Please add #SharedSystem to the lists you create.  This allows your list to show up in the Kids Catalog as Staff Picks under the Explore menu item.

When you create a list, you’re given two options – the If You Like… option is just that – recommendations for readers (or viewers) who liked a particular book, movie, song or author.  The other option, Guides and Recommendations, provides a few subcategories that will be helpful to the user:  Genre, Topic, K-12 Study Guide, or Top Picks). 

If you use the If You Like… list, be sure to explain briefly something about the anchor title.  Then, in the list of titles you think readers might also enjoy, be sure to explain how the recommended title is similar to the anchor title.  Remember that these annotations will also appear as comments so they should be able to stand alone as well as serve the purpose of your list.

Genre guides can be niche genres (like the dead girl novels above) or more general but targeting your particular audience. 

Topic guides are wide open!  You might build one off a current trend you’re hearing people talk about.  You could use your school’s theme or values and gather related books in a list.  Think about the calendar for the year.  Would 8th graders appreciate books that talk about high school jitters? 

Lists that fall under the K-12 Study Guide should be fairly obvious.  They’ll support a unit of study, a curriculum standard, or a common research topic.

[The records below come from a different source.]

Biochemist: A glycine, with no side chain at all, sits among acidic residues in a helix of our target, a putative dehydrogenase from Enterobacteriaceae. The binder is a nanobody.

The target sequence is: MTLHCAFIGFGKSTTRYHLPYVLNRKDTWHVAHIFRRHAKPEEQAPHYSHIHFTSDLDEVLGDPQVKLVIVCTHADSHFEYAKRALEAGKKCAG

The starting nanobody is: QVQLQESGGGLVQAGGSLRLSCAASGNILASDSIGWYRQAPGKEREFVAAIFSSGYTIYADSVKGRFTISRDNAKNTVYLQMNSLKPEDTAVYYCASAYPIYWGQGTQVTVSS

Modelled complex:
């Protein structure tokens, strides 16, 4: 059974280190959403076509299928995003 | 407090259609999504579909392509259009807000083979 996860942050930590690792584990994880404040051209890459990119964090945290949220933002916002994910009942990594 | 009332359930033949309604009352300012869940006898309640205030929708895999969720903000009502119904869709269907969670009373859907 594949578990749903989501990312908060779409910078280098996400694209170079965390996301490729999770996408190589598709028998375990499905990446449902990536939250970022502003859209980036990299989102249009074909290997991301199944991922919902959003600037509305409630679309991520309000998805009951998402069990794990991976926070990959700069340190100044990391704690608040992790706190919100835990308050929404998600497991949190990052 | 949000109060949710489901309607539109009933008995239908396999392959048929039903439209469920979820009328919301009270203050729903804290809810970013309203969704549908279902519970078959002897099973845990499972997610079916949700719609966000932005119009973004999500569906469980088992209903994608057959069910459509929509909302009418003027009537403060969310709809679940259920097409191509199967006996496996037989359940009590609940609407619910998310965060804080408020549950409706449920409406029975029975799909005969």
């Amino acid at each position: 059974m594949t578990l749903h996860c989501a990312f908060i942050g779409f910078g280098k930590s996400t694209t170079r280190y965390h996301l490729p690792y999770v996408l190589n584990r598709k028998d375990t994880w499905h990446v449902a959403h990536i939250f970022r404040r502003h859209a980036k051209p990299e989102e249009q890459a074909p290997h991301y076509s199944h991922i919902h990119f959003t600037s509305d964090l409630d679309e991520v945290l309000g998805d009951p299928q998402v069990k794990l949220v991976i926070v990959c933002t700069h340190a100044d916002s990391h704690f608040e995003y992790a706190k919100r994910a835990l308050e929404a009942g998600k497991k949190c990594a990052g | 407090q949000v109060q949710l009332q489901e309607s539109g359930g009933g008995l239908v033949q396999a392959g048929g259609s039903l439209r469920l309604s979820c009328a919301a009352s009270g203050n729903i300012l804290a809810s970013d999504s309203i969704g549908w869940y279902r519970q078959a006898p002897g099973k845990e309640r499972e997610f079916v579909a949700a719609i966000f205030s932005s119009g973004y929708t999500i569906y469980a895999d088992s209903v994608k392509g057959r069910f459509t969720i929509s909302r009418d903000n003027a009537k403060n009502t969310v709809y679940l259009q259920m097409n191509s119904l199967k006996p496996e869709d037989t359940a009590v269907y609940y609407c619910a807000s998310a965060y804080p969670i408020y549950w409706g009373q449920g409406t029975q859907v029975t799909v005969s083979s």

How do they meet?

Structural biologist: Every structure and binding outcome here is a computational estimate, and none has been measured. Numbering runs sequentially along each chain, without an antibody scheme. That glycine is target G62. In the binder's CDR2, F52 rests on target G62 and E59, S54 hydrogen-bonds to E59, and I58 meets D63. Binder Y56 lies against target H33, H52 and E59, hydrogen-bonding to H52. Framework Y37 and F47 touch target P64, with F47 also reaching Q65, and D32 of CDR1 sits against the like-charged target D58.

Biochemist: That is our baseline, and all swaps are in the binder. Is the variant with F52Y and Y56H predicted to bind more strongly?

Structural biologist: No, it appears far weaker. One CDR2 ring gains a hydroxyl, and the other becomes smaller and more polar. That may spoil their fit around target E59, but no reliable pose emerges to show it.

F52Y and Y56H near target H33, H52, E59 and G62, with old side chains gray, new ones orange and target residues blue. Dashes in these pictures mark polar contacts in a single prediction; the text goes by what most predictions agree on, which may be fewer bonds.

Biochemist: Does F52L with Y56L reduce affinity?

You can add URLs to any kind of list.  Bibliocommons may automatically add an annotation and image.  You can edit the annotation, but not the image.  Think about including links to videos available in Kanopy, or to articles in one of the online databases – or to the online database itself.

Tips

  • Link to the bib record that is IndyPL’s edition with the highest number of requestable copies and also part of the grouped record. This ensures the most successful request experience and also offers a convenient look at the format choices. 
  • You could also create a new list, or add to an existing list from the catalog.  To do that, look up the title/author/subject, then navigate to the right column where the Lists are and click on Add.  You’ll be prompted whether to add it to a new or existing list.  If you already have the list started, you’ll see the list of your lists and you can select your list from there.
  • As you create your List, it saves automatically as a draft.  You can get a great idea, add two titles, get distracted, and your list will still be there waiting for you to finish it when you come back.
  • When you’re creating Lists, “publish” means that the list exists. THEN you choose whether the list is seen by “everyone,” “anyone with the link,” or “only me.”
  • When your list is done, publish it and then click on all the links to make sure you have chosen the best record.
  • You have the option to publish a List to “only me.”  The “only me” option is a great place to store your ideas. You do have to have 4 items in a list to be able to publish it.